Alvin rimase seduto sulla panca di fronte al piano, mentre House afferrava la chitarra dal suo sostegno e cominciava ad accordarla per il meglio.

Princeton Plainsboro Teaching Hospital. Ufficio Di Cuddy. Ore 16:00
“Ciao tesoro, ho portato quello che mi hai chiesto”
Lucas entrò nell’ufficio della sua compagna senza bussare. Si avvicinò alla scrivania e si sporse verso la donna per baciarla. Cuddy non rifiutò il bacio e poco dopo prese la busta che Lucas le aveva portato.

“Cosa ha combinato House questa volta?”
“Niente. Oltre a rompere macchinari e ad insultare i pazienti e i suoi collaboratori?”
Il ragazzo annuì distrattamente mentre si sdraiava sul divanetto senza togliersi le scarpe. Cuddy lo osservò mentre appoggiava la testa sulle mani incrociate dietro la nuca. Le sorrise guadagnandosi un altro sorriso.
“Lo sai…”
“So cosa?”
“Sono fortunato ad avere trovato una come te”
Cuddy si alzò e si avvicinò a lui ammiccante. Lucas rimase lì sdraiato, mentre la dottoressa si sedeva vicino a lui e lo baciava.
“Anche se lavori troppo…”
“Lo sai che il mio lavoro è molto impegnativo”
“Ma nonostante questo trovi il tempo per me e per Rachel”
“Vorrei poter spendere più tempo con mia figlia…”
“Beh, allora andiamo da qualche parte per un paio di giorni. Niente lavoro, niente documenti, niente House che entra nel tuo ufficio…”
“Che c’entra House adesso? Perché tutti lo mettete in ogni discorso?”
“Scusa Lisa. Lui ha fatto parte della tua vota per molto tempo, e…”
“Ed è tuttora parte della mia vita. Ma a differenza di un po’ di tempo fa, lui è solo un mio impiegato.”

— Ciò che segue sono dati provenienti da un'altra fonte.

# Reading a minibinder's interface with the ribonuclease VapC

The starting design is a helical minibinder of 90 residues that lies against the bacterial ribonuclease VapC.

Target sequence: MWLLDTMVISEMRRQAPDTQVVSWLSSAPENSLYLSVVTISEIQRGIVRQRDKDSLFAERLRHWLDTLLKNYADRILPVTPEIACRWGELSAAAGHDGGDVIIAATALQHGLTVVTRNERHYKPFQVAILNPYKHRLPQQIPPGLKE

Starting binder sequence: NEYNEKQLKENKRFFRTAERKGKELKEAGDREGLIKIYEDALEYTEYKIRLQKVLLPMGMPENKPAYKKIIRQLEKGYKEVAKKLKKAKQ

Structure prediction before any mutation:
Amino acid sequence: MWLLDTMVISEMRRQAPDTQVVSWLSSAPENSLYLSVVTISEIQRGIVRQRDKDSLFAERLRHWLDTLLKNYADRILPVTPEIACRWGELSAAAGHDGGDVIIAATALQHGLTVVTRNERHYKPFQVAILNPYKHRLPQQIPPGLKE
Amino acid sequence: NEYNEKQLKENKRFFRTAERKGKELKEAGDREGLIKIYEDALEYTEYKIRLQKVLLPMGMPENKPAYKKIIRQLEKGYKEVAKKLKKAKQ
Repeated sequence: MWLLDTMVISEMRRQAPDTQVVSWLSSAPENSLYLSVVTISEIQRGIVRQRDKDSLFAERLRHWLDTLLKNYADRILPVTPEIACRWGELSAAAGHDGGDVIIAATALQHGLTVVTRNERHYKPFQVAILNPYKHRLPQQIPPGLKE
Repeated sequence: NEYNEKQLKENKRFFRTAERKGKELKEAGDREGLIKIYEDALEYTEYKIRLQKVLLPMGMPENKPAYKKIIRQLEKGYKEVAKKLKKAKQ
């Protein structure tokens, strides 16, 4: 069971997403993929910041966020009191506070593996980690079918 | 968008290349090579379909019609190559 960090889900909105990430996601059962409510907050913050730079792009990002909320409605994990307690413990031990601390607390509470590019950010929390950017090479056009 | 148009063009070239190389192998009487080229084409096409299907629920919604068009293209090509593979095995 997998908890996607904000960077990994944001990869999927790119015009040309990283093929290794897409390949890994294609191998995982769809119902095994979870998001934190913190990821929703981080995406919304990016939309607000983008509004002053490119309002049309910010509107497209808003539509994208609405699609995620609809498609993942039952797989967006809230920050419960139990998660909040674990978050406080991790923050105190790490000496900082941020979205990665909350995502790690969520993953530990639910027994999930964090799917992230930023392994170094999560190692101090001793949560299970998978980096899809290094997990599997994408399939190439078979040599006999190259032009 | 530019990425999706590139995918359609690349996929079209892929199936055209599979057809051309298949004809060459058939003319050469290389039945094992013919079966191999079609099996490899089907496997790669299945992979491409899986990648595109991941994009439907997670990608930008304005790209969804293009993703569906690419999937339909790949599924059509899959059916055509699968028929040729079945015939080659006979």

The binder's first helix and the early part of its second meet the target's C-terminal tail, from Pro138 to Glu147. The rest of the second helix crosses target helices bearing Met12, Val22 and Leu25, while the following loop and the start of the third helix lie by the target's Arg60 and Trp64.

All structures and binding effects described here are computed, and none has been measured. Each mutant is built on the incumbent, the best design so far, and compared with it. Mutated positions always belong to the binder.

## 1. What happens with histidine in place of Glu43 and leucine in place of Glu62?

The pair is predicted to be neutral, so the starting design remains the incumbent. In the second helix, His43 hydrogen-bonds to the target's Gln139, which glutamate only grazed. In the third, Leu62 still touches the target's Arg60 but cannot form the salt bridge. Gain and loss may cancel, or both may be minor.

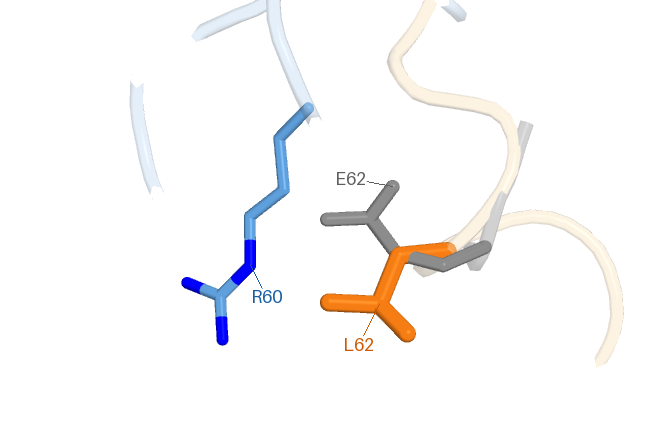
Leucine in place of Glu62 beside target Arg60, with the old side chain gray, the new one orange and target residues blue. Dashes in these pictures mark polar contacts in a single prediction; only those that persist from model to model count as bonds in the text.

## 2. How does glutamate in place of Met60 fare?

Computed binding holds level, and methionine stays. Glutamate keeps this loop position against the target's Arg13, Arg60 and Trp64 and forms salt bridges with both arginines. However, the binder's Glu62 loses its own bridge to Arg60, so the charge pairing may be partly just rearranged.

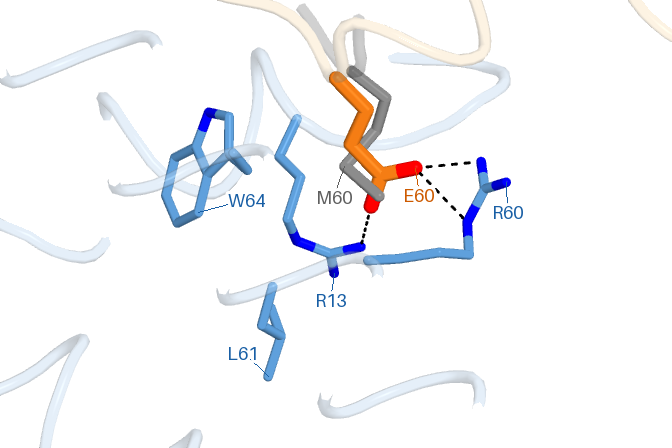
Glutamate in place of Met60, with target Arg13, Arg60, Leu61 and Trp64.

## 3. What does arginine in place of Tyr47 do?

Lucas sorrise ricambiando alla risata del medico di fronte a lui. Si avvicinò di nuovo a lei e le rubò l’ennesimo bacio, prima di scattare in piedi.
“Ti aspetto per cena. Io e Rachel prepariamo la cena stasera”
“Grazie…”
“A dopo allora…”
“A dopo…”
“Ciao tesoro mio…”
“Ciao…”
Cuddy andò verso al sua scrivania lentamente, fissando la busta preoccupata dal contenuto che nascondeva. Ne osservò il colore: uno strano giallo o forse marrone; era quasi indecifrabile. Indecifrabile come ciò che si vedeva all’interno. La prese tra le mani e rimase sorpresa da quanto leggera fosse. Conteneva a malapena un paio di fogli. La aprì lentamente, fissando la carta che si lacerava senza alcun vincolo. La lama scorreva lentamente lungo uno dei lati più corti senza trovare alcun ostacolo. Cuddy osservò la carta lacerarsi lentamente. Ogni secondo sembrava amplificato anche quando la busta era finalmente aperta ed il suo contenuto era stato svuotato sulla scrivania.
Cuddy osservò quel piccolo foglio che era caduto dalla busta. Immediatamente prese il telefono.
“Wilson, ti voglio il prima possibile nel mio ufficio. E voglio anche House.”